◆ WHAT YOU WILL DO ◆
For the records below, copy exactly the span that begins at the line containing "A63L near target" and stops after the line containing "Both new side", minus any pictures.

[Data entries]
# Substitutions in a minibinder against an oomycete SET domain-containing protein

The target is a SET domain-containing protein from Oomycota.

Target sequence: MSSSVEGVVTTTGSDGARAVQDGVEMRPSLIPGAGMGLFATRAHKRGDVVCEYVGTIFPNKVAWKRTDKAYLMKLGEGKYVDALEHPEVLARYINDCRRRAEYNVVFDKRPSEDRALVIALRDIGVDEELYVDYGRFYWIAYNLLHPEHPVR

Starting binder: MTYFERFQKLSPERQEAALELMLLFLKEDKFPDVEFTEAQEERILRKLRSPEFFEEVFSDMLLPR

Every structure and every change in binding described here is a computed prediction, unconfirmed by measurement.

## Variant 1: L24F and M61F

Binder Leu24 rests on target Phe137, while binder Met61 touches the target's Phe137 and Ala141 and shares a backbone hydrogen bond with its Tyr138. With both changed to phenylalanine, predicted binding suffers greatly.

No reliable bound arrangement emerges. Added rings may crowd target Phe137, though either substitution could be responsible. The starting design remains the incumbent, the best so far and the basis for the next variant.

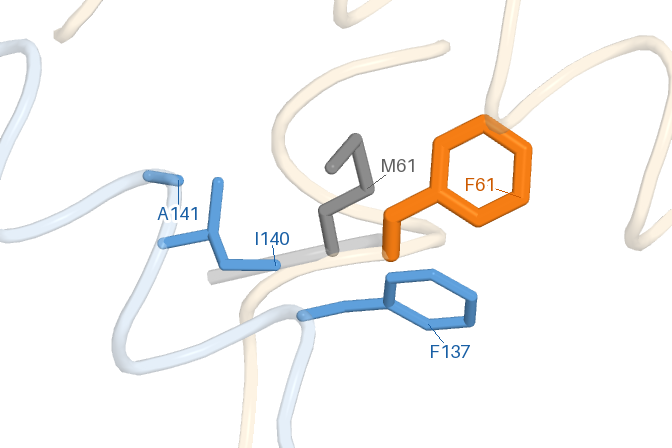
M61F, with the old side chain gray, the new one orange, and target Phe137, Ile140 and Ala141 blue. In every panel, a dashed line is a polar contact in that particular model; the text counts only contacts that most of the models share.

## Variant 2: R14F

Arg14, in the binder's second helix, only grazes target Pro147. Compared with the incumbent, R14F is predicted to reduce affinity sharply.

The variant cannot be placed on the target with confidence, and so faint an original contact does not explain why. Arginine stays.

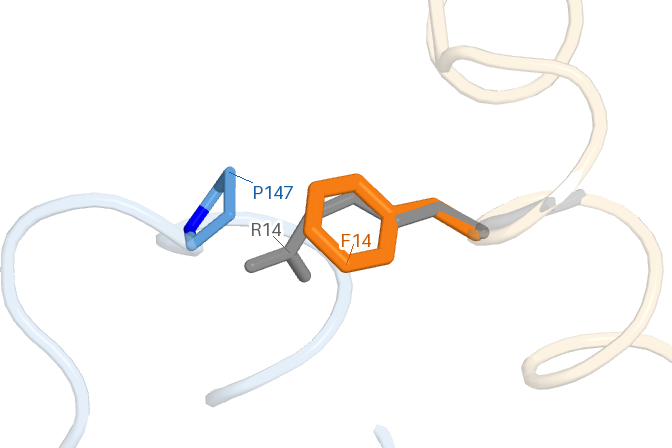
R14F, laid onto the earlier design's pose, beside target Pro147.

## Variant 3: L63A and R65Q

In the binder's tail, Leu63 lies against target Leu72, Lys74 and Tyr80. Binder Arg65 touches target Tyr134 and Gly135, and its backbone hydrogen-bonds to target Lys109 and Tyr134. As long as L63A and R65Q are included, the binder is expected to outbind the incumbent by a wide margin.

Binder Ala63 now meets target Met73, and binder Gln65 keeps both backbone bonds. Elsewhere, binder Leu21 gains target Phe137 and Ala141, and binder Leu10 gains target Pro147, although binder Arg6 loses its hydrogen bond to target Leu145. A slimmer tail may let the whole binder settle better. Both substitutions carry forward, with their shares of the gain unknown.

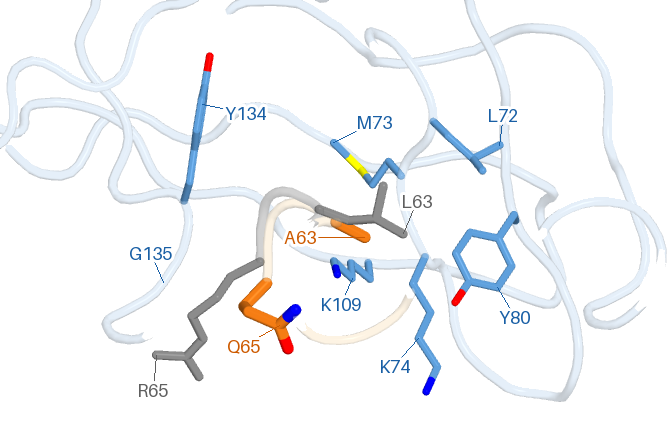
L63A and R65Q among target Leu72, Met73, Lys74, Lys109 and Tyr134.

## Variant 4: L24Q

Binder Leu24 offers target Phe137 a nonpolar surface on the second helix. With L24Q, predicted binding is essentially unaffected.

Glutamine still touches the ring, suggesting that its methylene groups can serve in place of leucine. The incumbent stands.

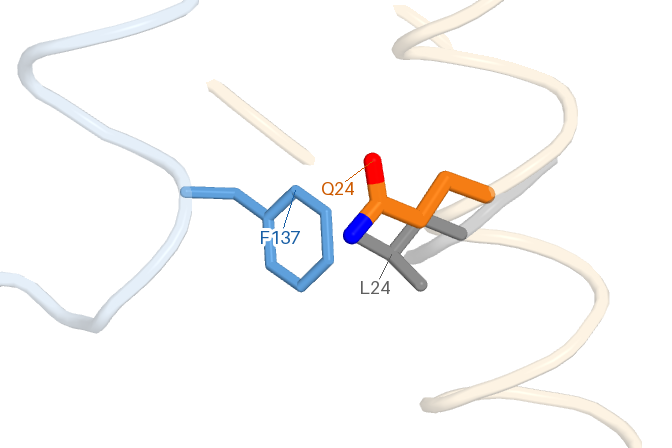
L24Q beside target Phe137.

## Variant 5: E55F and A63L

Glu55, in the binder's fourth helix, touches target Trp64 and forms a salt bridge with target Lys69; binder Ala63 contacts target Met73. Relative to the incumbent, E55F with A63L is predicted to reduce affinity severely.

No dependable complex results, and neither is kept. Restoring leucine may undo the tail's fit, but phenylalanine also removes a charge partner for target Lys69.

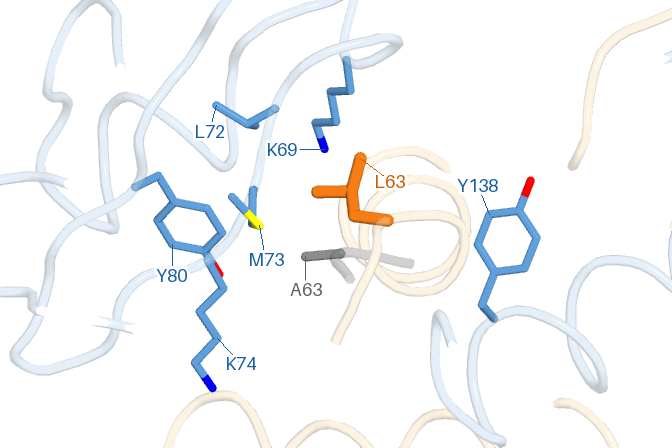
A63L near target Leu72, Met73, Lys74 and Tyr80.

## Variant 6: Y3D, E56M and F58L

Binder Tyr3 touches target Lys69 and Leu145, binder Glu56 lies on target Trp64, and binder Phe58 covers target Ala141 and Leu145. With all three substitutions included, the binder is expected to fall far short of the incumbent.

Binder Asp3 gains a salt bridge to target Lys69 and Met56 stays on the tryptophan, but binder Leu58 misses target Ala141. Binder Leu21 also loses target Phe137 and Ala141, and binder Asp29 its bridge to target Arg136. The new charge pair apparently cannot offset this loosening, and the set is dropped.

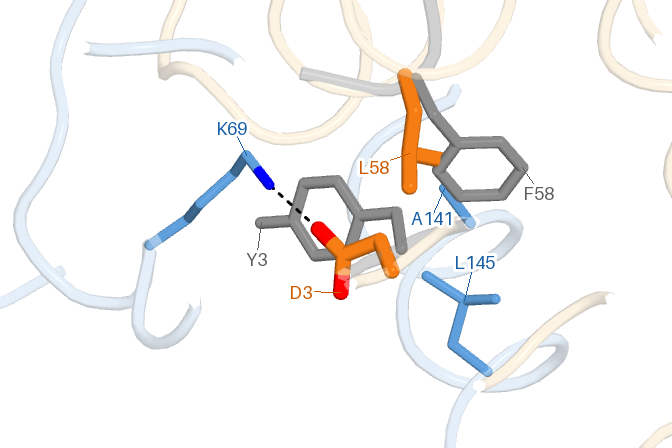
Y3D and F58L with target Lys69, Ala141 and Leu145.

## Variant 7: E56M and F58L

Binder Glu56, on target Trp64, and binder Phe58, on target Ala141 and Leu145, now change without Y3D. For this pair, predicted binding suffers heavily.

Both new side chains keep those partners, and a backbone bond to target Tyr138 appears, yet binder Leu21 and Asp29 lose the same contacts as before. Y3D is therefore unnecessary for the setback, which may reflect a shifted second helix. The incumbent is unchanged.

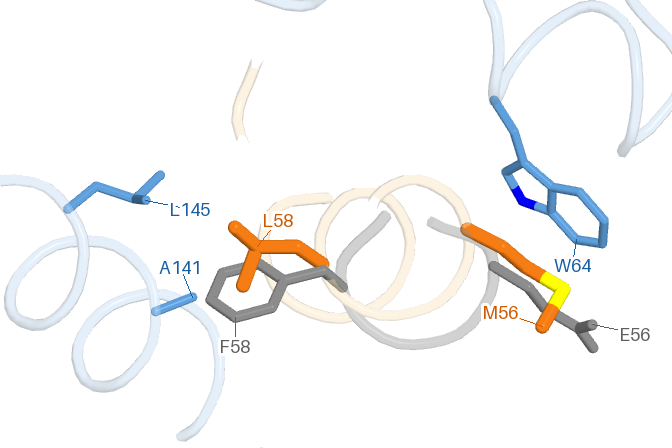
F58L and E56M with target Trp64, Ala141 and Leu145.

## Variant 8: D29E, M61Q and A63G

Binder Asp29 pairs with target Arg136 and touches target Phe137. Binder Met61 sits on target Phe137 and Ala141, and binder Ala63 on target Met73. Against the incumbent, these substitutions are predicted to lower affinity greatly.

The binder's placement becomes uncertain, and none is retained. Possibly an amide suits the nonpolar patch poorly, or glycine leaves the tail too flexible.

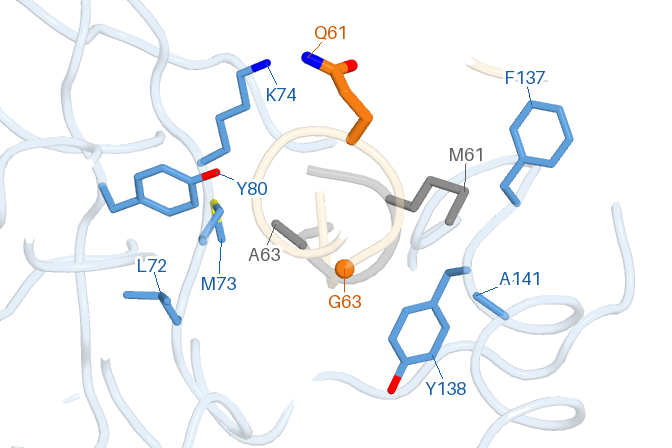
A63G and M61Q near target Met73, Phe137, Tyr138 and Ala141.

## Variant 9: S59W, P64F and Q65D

◆ ANSWER SPACE ◆
A63L near target Leu72, Met73, Lys74 and Tyr80.

## Variant 6: Y3D, E56M and F58L

Binder Tyr3 touches target Lys69 and Leu145, binder Glu56 lies on target Trp64, and binder Phe58 covers target Ala141 and Leu145. With all three substitutions included, the binder is expected to fall far short of the incumbent.

Binder Asp3 gains a salt bridge to target Lys69 and Met56 stays on the tryptophan, but binder Leu58 misses target Ala141. Binder Leu21 also loses target Phe137 and Ala141, and binder Asp29 its bridge to target Arg136. The new charge pair apparently cannot offset this loosening, and the set is dropped.

Y3D and F58L with target Lys69, Ala141 and Leu145.

## Variant 7: E56M and F58L

Binder Glu56, on target Trp64, and binder Phe58, on target Ala141 and Leu145, now change without Y3D. For this pair, predicted binding suffers heavily.

Both new side chains keep those partners, and a backbone bond to target Tyr138 appears, yet binder Leu21 and Asp29 lose the same contacts as before. Y3D is therefore unnecessary for the setback, which may reflect a shifted second helix. The incumbent is unchanged.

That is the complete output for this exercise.